[Dataset entries]
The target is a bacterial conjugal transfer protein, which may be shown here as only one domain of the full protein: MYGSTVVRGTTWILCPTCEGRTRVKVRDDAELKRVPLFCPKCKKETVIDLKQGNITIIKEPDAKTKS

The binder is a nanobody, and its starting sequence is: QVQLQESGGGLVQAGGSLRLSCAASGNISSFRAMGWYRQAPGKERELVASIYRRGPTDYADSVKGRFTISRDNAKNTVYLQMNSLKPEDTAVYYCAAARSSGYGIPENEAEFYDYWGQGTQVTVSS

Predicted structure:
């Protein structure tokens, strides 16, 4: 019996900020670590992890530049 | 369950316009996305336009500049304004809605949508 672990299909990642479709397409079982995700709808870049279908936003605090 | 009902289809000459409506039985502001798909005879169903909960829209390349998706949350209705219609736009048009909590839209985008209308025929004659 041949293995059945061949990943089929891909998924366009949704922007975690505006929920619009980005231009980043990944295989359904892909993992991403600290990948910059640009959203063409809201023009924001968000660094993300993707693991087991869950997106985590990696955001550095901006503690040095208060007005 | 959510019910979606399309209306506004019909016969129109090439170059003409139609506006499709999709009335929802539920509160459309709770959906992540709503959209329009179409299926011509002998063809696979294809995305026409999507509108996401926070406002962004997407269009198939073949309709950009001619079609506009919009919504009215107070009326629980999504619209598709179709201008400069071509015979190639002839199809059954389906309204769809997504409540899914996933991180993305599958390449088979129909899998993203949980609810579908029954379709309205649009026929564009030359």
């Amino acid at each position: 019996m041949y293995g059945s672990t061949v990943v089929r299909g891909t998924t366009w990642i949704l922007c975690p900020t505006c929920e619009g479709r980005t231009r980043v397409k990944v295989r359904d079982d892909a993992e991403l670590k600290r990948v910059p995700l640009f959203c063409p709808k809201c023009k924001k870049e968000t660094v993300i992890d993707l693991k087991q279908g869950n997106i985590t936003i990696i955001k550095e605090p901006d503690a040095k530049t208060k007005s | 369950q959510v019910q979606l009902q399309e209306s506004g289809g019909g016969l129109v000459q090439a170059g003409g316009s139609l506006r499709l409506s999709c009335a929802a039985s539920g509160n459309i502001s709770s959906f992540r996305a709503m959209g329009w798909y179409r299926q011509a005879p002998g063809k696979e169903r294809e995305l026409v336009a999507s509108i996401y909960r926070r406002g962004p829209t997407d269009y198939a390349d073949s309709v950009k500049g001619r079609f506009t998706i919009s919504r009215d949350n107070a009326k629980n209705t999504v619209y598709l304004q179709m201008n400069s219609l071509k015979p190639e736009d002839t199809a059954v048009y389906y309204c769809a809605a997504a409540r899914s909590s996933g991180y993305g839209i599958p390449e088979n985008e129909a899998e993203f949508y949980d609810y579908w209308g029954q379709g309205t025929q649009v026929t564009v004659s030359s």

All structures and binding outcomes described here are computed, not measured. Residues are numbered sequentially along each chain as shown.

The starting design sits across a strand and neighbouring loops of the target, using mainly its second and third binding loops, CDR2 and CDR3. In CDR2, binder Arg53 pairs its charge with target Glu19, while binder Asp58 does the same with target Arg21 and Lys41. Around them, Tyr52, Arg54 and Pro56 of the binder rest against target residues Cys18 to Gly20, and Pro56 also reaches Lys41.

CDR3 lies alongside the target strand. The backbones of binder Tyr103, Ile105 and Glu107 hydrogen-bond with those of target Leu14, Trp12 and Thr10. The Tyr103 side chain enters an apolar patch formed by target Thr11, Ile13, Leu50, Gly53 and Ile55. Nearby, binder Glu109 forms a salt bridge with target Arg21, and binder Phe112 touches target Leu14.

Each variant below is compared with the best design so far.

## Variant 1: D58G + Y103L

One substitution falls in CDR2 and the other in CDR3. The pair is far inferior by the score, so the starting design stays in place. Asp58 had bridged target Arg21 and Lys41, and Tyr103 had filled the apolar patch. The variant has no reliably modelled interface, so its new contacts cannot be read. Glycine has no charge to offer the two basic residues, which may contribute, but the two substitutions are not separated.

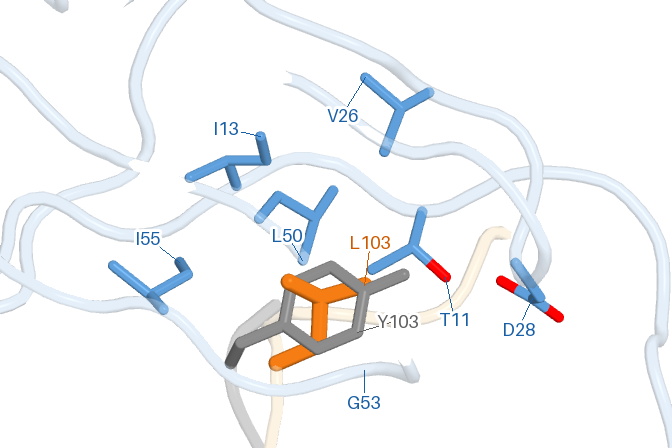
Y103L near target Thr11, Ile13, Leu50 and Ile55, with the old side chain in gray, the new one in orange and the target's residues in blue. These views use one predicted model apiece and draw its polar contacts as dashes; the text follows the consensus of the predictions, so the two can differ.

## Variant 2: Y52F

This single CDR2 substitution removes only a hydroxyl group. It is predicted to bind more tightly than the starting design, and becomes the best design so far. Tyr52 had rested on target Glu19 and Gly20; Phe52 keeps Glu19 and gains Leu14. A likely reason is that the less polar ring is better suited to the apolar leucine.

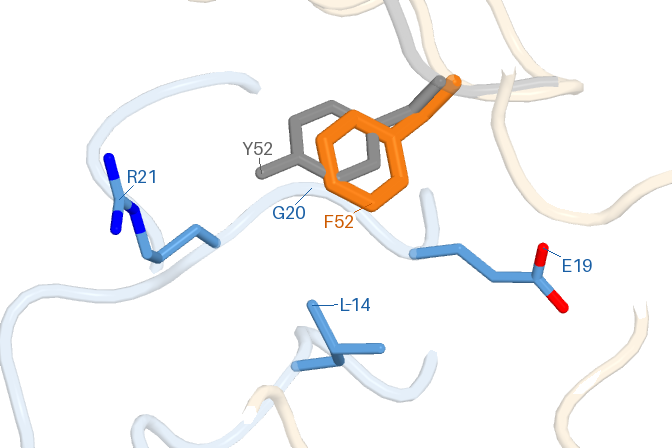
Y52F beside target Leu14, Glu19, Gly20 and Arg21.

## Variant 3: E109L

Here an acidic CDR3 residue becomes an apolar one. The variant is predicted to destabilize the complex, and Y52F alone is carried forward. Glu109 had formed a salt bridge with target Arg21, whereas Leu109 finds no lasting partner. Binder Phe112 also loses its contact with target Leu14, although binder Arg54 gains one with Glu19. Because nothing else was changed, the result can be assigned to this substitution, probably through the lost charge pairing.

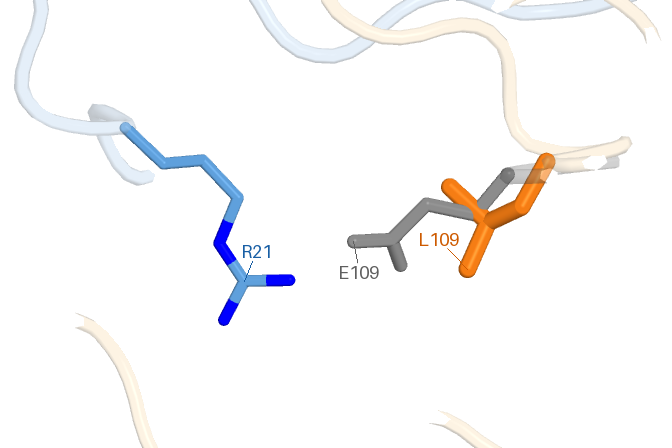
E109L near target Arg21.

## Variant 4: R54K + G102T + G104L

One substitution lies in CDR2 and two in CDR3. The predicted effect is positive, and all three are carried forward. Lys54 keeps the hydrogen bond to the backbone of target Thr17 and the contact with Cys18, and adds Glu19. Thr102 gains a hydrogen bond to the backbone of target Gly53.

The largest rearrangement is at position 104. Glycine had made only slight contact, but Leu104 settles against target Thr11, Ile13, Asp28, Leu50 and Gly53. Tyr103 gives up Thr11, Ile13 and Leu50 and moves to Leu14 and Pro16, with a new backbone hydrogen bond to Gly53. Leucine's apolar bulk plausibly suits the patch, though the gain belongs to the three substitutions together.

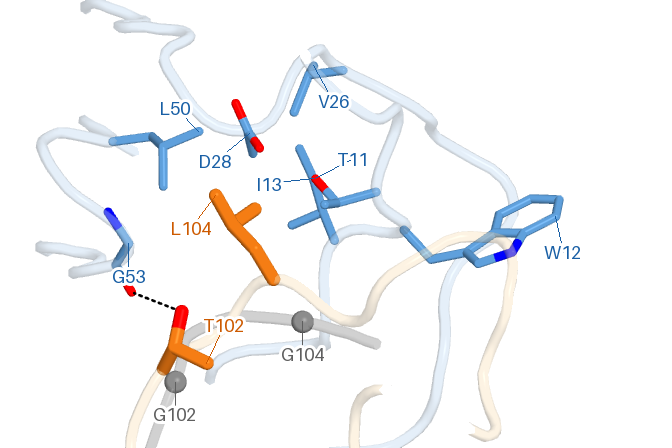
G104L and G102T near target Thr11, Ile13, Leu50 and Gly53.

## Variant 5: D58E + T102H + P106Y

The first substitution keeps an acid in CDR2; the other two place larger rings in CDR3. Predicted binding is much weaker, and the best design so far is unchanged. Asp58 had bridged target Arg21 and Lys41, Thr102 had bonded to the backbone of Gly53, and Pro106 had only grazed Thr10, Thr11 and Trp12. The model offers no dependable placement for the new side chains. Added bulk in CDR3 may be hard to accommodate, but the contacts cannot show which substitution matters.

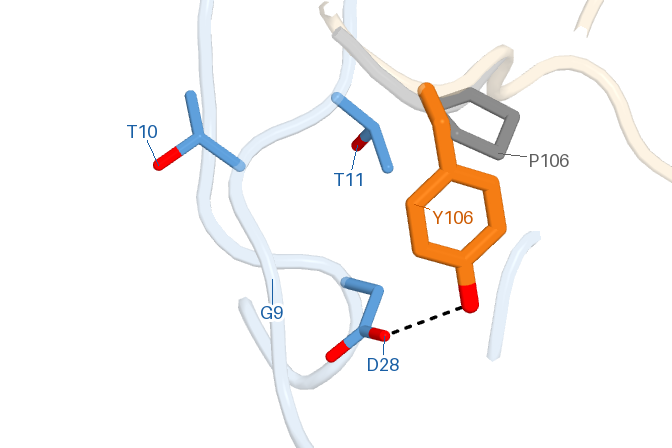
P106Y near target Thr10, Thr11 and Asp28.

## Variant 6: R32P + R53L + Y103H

_Exercise details_: Set down the records again exactly as they appear, leaving each picture behind.

_Answer for this exercise_:
The target is a bacterial conjugal transfer protein, which may be shown here as only one domain of the full protein: MYGSTVVRGTTWILCPTCEGRTRVKVRDDAELKRVPLFCPKCKKETVIDLKQGNITIIKEPDAKTKS

The binder is a nanobody, and its starting sequence is: QVQLQESGGGLVQAGGSLRLSCAASGNISSFRAMGWYRQAPGKERELVASIYRRGPTDYADSVKGRFTISRDNAKNTVYLQMNSLKPEDTAVYYCAAARSSGYGIPENEAEFYDYWGQGTQVTVSS

Predicted structure:
């Protein structure tokens, strides 16, 4: 019996900020670590992890530049 | 369950316009996305336009500049304004809605949508 672990299909990642479709397409079982995700709808870049279908936003605090 | 009902289809000459409506039985502001798909005879169903909960829209390349998706949350209705219609736009048009909590839209985008209308025929004659 041949293995059945061949990943089929891909998924366009949704922007975690505006929920619009980005231009980043990944295989359904892909993992991403600290990948910059640009959203063409809201023009924001968000660094993300993707693991087991869950997106985590990696955001550095901006503690040095208060007005 | 959510019910979606399309209306506004019909016969129109090439170059003409139609506006499709999709009335929802539920509160459309709770959906992540709503959209329009179409299926011509002998063809696979294809995305026409999507509108996401926070406002962004997407269009198939073949309709950009001619079609506009919009919504009215107070009326629980999504619209598709179709201008400069071509015979190639002839199809059954389906309204769809997504409540899914996933991180993305599958390449088979129909899998993203949980609810579908029954379709309205649009026929564009030359």
């Amino acid at each position: 019996m041949y293995g059945s672990t061949v990943v089929r299909g891909t998924t366009w990642i949704l922007c975690p900020t505006c929920e619009g479709r980005t231009r980043v397409k990944v295989r359904d079982d892909a993992e991403l670590k600290r990948v910059p995700l640009f959203c063409p709808k809201c023009k924001k870049e968000t660094v993300i992890d993707l693991k087991q279908g869950n997106i985590t936003i990696i955001k550095e605090p901006d503690a040095k530049t208060k007005s | 369950q959510v019910q979606l009902q399309e209306s506004g289809g019909g016969l129109v000459q090439a170059g003409g316009s139609l506006r499709l409506s999709c009335a929802a039985s539920g509160n459309i502001s709770s959906f992540r996305a709503m959209g329009w798909y179409r299926q011509a005879p002998g063809k696979e169903r294809e995305l026409v336009a999507s509108i996401y909960r926070r406002g962004p829209t997407d269009y198939a390349d073949s309709v950009k500049g001619r079609f506009t998706i919009s919504r009215d949350n107070a009326k629980n209705t999504v619209y598709l304004q179709m201008n400069s219609l071509k015979p190639e736009d002839t199809a059954v048009y389906y309204c769809a809605a997504a409540r899914s909590s996933g991180y993305g839209i599958p390449e088979n985008e129909a899998e993203f949508y949980d609810y579908w209308g029954q379709g309205t025929q649009v026929t564009v004659s030359s």

All structures and binding outcomes described here are computed, not measured. Residues are numbered sequentially along each chain as shown.

The starting design sits across a strand and neighbouring loops of the target, using mainly its second and third binding loops, CDR2 and CDR3. In CDR2, binder Arg53 pairs its charge with target Glu19, while binder Asp58 does the same with target Arg21 and Lys41. Around them, Tyr52, Arg54 and Pro56 of the binder rest against target residues Cys18 to Gly20, and Pro56 also reaches Lys41.

CDR3 lies alongside the target strand. The backbones of binder Tyr103, Ile105 and Glu107 hydrogen-bond with those of target Leu14, Trp12 and Thr10. The Tyr103 side chain enters an apolar patch formed by target Thr11, Ile13, Leu50, Gly53 and Ile55. Nearby, binder Glu109 forms a salt bridge with target Arg21, and binder Phe112 touches target Leu14.

Each variant below is compared with the best design so far.

## Variant 1: D58G + Y103L

One substitution falls in CDR2 and the other in CDR3. The pair is far inferior by the score, so the starting design stays in place. Asp58 had bridged target Arg21 and Lys41, and Tyr103 had filled the apolar patch. The variant has no reliably modelled interface, so its new contacts cannot be read. Glycine has no charge to offer the two basic residues, which may contribute, but the two substitutions are not separated.

Y103L near target Thr11, Ile13, Leu50 and Ile55, with the old side chain in gray, the new one in orange and the target's residues in blue. These views use one predicted model apiece and draw its polar contacts as dashes; the text follows the consensus of the predictions, so the two can differ.

## Variant 2: Y52F

This single CDR2 substitution removes only a hydroxyl group. It is predicted to bind more tightly than the starting design, and becomes the best design so far. Tyr52 had rested on target Glu19 and Gly20; Phe52 keeps Glu19 and gains Leu14. A likely reason is that the less polar ring is better suited to the apolar leucine.

Y52F beside target Leu14, Glu19, Gly20 and Arg21.

## Variant 3: E109L

Here an acidic CDR3 residue becomes an apolar one. The variant is predicted to destabilize the complex, and Y52F alone is carried forward. Glu109 had formed a salt bridge with target Arg21, whereas Leu109 finds no lasting partner. Binder Phe112 also loses its contact with target Leu14, although binder Arg54 gains one with Glu19. Because nothing else was changed, the result can be assigned to this substitution, probably through the lost charge pairing.

E109L near target Arg21.

## Variant 4: R54K + G102T + G104L

One substitution lies in CDR2 and two in CDR3. The predicted effect is positive, and all three are carried forward. Lys54 keeps the hydrogen bond to the backbone of target Thr17 and the contact with Cys18, and adds Glu19. Thr102 gains a hydrogen bond to the backbone of target Gly53.

The largest rearrangement is at position 104. Glycine had made only slight contact, but Leu104 settles against target Thr11, Ile13, Asp28, Leu50 and Gly53. Tyr103 gives up Thr11, Ile13 and Leu50 and moves to Leu14 and Pro16, with a new backbone hydrogen bond to Gly53. Leucine's apolar bulk plausibly suits the patch, though the gain belongs to the three substitutions together.

G104L and G102T near target Thr11, Ile13, Leu50 and Gly53.

## Variant 5: D58E + T102H + P106Y

The first substitution keeps an acid in CDR2; the other two place larger rings in CDR3. Predicted binding is much weaker, and the best design so far is unchanged. Asp58 had bridged target Arg21 and Lys41, Thr102 had bonded to the backbone of Gly53, and Pro106 had only grazed Thr10, Thr11 and Trp12. The model offers no dependable placement for the new side chains. Added bulk in CDR3 may be hard to accommodate, but the contacts cannot show which substitution matters.

P106Y near target Thr10, Thr11 and Asp28.

## Variant 6: R32P + R53L + Y103H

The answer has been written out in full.